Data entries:
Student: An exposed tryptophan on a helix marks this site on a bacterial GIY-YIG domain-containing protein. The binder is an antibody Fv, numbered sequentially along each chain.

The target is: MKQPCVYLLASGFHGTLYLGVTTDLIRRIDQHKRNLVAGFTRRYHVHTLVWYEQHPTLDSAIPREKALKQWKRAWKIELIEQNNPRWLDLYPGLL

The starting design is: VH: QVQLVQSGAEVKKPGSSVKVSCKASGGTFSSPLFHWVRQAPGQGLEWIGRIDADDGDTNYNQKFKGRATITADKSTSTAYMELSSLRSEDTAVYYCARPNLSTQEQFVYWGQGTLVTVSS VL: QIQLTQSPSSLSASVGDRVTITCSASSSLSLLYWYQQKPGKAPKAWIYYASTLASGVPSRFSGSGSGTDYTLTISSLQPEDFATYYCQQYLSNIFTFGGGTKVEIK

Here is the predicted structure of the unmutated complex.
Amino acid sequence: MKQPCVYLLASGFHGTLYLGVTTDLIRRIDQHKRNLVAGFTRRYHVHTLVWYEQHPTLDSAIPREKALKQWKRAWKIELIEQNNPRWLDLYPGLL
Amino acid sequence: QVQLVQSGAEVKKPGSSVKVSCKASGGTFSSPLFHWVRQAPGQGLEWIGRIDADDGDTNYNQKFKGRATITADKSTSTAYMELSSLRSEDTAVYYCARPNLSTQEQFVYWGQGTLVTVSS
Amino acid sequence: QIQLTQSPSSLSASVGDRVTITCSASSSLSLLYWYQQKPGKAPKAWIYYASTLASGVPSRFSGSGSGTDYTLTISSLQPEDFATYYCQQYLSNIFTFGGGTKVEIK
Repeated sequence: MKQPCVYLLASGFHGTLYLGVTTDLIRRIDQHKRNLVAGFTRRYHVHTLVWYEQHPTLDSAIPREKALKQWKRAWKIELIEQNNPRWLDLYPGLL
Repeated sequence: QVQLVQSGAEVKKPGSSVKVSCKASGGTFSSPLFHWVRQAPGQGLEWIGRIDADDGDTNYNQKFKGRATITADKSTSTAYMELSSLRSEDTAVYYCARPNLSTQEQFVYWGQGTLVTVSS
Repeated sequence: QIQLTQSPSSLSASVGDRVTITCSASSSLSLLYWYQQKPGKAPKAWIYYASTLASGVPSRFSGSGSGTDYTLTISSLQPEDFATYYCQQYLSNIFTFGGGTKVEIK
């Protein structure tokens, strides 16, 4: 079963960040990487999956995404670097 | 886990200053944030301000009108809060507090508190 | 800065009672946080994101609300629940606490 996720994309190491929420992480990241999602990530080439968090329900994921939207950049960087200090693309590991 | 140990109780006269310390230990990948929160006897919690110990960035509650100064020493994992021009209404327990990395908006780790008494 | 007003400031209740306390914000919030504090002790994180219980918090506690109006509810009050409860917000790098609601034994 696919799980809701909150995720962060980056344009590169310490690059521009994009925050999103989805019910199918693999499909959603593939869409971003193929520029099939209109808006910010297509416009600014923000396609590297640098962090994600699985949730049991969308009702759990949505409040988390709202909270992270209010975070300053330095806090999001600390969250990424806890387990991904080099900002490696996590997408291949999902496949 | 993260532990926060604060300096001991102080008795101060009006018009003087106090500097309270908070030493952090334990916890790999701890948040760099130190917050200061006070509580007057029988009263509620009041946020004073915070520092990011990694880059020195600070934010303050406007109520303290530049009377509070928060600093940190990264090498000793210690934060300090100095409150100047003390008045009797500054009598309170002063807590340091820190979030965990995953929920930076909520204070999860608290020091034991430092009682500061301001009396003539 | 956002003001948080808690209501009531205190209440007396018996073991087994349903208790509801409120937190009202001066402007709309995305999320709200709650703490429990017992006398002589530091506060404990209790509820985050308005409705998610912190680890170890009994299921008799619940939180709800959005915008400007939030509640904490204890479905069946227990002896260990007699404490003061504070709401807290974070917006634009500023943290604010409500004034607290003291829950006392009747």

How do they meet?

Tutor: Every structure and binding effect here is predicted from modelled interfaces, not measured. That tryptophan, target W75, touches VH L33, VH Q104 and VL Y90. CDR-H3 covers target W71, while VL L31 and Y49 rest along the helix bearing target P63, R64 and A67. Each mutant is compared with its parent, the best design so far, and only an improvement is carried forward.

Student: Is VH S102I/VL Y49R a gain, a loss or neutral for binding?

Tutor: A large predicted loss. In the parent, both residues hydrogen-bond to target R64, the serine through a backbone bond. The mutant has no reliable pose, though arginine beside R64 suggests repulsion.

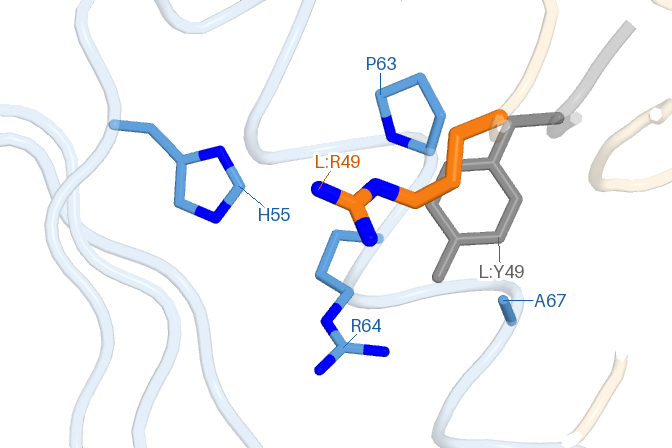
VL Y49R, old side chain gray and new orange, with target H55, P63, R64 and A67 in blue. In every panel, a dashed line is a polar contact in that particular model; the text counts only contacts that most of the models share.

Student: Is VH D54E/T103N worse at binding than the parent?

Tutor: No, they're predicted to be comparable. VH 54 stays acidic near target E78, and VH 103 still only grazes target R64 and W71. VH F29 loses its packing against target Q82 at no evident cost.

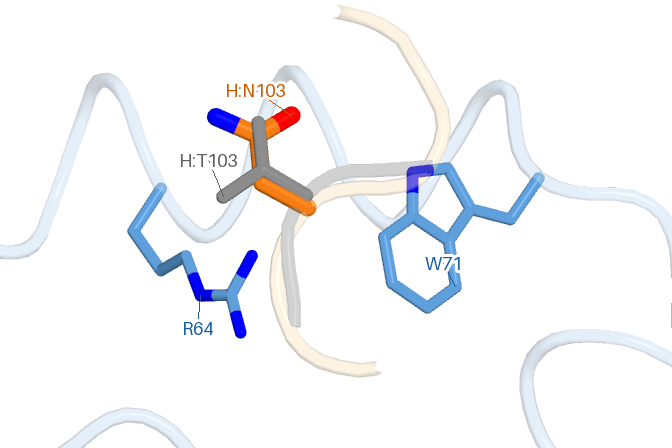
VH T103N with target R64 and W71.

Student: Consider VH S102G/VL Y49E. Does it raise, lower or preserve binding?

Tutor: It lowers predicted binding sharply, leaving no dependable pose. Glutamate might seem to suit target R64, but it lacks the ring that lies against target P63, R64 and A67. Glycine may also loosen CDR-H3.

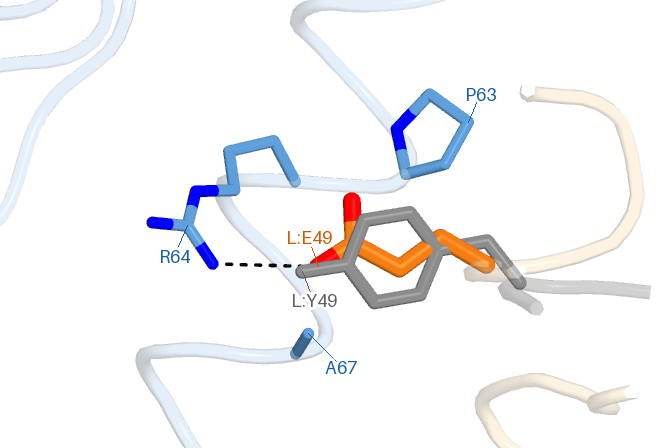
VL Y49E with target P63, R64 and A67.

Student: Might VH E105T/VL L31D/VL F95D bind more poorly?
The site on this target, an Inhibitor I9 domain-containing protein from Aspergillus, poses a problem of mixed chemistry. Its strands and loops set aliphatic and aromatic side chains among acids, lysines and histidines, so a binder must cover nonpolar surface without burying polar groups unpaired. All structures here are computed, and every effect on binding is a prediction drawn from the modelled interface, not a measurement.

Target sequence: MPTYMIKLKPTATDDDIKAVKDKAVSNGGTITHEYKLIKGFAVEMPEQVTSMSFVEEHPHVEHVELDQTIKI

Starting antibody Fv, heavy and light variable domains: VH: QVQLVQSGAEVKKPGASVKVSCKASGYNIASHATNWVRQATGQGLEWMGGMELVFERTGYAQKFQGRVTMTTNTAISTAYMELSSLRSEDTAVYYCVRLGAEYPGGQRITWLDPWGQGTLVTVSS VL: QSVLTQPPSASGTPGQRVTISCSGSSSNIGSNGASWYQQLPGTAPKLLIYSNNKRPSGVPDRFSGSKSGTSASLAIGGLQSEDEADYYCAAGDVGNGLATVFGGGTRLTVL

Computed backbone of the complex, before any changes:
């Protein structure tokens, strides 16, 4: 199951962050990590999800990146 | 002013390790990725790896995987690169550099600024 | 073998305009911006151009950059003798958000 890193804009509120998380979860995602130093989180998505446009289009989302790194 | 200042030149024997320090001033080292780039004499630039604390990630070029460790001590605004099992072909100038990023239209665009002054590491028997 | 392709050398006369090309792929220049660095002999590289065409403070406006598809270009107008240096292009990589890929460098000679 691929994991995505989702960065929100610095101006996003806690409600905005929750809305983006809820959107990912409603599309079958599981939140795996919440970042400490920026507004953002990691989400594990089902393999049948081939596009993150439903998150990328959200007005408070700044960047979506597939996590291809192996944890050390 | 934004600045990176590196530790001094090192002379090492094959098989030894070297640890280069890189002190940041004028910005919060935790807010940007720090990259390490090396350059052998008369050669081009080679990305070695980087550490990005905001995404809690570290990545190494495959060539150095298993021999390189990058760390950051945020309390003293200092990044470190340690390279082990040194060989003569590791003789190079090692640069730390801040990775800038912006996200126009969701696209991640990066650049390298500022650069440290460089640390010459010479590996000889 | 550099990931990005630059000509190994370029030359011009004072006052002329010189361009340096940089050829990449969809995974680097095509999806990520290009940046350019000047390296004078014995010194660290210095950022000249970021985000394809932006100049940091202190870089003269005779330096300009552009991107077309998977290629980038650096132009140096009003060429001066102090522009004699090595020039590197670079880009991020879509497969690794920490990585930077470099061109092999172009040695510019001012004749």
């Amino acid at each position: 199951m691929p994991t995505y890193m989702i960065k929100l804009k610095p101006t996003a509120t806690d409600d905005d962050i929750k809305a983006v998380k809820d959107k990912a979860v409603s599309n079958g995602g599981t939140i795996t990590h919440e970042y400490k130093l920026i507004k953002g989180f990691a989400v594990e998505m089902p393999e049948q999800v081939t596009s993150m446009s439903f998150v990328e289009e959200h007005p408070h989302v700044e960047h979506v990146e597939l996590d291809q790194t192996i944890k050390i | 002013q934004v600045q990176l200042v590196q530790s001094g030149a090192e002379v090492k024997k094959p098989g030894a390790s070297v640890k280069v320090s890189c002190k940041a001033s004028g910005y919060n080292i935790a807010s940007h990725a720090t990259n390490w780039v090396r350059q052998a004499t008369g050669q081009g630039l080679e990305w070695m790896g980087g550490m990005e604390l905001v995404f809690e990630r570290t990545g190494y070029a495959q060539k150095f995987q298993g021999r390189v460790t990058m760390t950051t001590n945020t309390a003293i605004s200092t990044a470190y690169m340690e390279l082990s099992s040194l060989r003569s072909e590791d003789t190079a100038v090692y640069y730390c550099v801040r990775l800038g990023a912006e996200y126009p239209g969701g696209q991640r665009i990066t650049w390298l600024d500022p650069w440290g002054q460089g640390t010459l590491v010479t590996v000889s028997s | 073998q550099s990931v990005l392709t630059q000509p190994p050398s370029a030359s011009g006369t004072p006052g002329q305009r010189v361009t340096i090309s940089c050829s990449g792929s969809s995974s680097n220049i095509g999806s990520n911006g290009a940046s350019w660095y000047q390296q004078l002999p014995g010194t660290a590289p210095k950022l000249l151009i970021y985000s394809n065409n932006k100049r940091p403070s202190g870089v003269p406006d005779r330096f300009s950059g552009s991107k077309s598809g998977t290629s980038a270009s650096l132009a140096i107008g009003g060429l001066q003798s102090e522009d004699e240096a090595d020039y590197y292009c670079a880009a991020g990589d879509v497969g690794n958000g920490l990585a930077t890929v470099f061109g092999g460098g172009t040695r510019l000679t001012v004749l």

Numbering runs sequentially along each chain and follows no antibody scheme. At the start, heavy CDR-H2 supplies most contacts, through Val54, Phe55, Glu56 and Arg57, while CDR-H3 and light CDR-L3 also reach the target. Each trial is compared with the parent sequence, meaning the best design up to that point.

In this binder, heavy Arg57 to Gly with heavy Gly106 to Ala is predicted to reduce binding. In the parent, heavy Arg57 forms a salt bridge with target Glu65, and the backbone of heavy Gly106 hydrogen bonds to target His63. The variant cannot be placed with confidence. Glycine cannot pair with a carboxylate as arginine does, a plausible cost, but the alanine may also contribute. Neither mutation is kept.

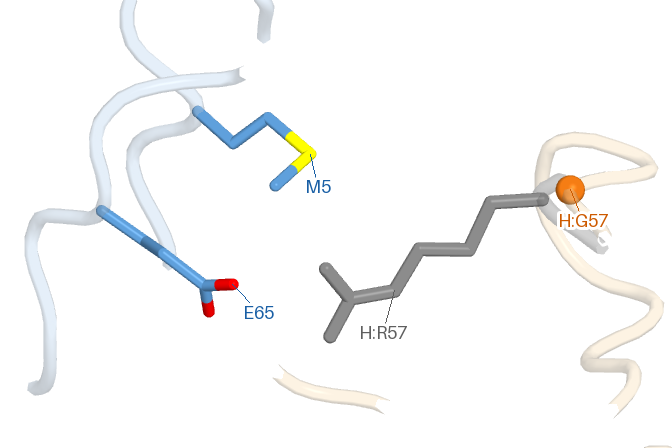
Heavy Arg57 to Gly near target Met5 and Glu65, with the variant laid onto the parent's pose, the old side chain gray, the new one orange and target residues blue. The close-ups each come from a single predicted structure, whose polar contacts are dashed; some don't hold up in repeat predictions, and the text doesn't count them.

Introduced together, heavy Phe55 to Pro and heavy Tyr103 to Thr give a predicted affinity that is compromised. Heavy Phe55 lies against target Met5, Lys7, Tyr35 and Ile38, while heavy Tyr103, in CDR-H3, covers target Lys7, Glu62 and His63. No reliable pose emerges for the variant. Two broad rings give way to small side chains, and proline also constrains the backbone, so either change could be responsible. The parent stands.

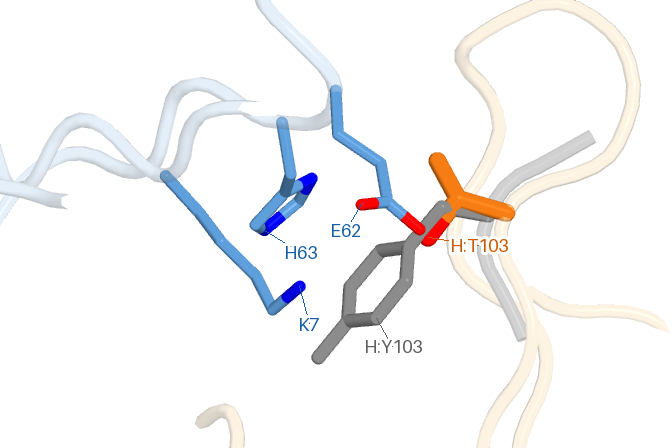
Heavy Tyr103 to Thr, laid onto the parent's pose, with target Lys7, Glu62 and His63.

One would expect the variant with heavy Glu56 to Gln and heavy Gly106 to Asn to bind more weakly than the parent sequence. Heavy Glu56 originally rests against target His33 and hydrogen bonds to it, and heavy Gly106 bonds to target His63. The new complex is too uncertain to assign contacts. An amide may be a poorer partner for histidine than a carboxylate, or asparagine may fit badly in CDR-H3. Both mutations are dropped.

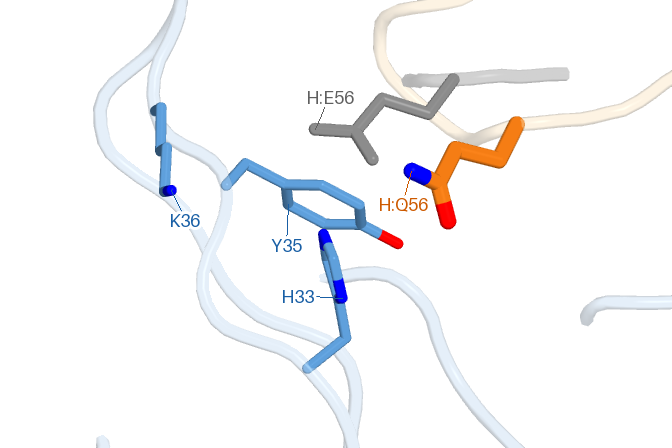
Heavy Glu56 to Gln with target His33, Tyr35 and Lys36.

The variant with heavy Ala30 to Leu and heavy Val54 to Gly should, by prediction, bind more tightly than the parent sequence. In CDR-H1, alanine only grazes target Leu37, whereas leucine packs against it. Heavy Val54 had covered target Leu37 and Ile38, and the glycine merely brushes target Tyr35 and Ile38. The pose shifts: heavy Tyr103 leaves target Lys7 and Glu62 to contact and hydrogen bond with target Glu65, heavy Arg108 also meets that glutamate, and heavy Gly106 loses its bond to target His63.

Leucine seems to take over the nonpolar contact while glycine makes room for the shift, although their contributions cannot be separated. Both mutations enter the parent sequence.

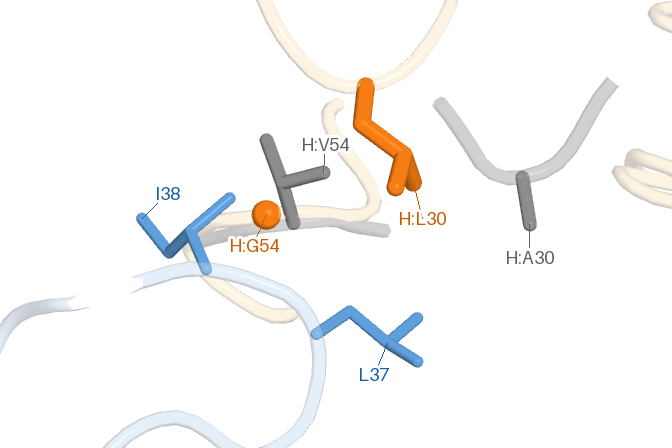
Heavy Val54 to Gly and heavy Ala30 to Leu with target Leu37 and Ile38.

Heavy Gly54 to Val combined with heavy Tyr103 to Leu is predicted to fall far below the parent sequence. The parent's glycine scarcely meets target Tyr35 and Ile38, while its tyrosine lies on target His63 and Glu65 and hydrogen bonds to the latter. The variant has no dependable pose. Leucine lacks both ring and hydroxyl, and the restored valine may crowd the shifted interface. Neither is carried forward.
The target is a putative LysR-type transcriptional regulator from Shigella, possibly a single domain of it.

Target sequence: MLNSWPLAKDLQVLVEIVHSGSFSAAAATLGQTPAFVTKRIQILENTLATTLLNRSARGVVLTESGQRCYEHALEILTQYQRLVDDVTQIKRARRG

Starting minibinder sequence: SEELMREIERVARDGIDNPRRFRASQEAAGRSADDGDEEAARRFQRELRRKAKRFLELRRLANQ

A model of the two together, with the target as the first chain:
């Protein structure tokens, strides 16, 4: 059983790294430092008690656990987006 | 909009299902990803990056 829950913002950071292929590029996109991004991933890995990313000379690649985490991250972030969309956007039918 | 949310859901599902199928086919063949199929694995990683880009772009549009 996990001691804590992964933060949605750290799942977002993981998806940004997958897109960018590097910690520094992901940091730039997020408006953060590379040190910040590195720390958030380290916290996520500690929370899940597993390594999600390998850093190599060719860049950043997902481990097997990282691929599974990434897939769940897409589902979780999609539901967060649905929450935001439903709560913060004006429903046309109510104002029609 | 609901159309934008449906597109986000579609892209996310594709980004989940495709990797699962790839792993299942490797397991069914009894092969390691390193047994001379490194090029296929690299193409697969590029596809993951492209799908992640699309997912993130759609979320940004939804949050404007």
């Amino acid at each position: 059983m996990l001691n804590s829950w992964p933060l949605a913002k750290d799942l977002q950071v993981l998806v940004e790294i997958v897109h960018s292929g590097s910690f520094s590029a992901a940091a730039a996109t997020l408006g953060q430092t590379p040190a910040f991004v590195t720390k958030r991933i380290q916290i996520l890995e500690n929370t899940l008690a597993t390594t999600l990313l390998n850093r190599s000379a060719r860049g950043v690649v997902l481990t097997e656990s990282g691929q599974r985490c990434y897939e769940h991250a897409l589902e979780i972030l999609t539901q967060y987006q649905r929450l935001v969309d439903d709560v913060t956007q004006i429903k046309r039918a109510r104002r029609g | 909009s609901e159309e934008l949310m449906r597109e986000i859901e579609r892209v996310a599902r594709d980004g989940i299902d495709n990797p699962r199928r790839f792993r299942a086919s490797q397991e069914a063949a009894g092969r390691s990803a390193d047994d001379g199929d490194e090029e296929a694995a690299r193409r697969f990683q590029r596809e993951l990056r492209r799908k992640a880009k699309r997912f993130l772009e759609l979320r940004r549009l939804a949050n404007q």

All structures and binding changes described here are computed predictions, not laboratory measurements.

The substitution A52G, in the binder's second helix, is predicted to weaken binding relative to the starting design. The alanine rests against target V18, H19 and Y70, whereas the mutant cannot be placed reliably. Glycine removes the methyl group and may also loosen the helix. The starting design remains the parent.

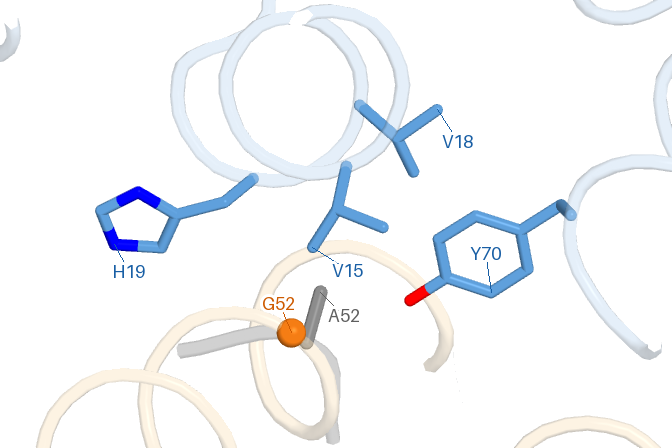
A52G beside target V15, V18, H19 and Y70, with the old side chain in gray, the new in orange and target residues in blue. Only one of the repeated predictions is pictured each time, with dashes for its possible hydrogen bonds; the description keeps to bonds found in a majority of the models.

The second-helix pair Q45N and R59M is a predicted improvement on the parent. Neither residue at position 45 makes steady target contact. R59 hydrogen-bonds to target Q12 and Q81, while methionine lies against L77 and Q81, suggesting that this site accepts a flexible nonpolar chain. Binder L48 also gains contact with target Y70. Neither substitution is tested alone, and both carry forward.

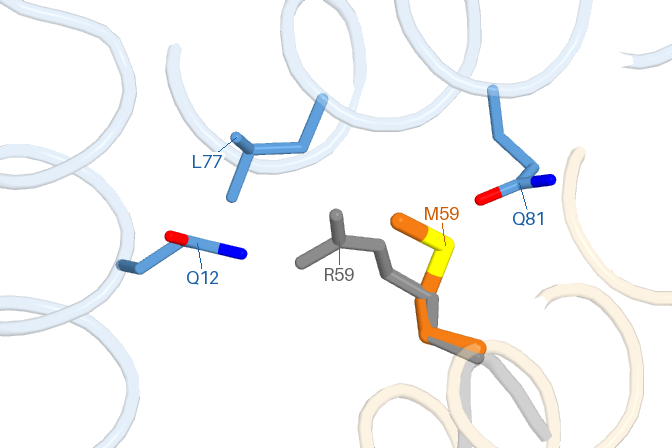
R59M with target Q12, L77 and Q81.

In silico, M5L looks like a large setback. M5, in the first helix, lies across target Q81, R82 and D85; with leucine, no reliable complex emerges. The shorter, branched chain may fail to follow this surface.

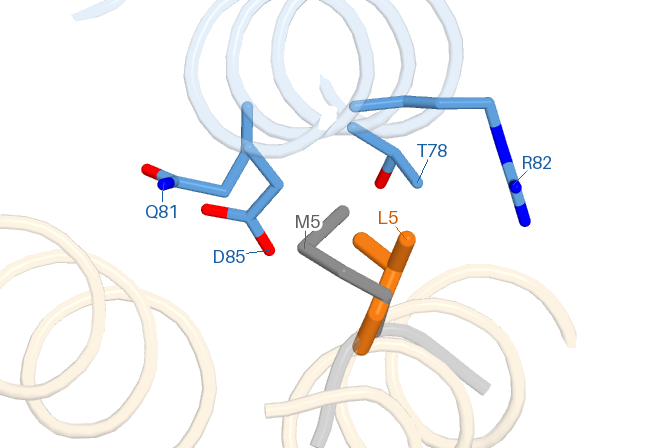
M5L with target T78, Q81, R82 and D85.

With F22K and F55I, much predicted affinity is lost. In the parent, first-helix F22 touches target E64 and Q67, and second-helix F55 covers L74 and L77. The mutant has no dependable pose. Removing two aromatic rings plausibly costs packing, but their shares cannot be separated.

▸ **EXERCISE**: Take every line from the data that includes the word "loss".

▸ **RESPONSE FOR THIS EXERCISE**:
Student: Is VH S102I/VL Y49R a gain, a loss or neutral for binding?
Tutor: A large predicted loss. In the parent, both residues hydrogen-bond to target R64, the serine through a backbone bond. The mutant has no reliable pose, though arginine beside R64 suggests repulsion.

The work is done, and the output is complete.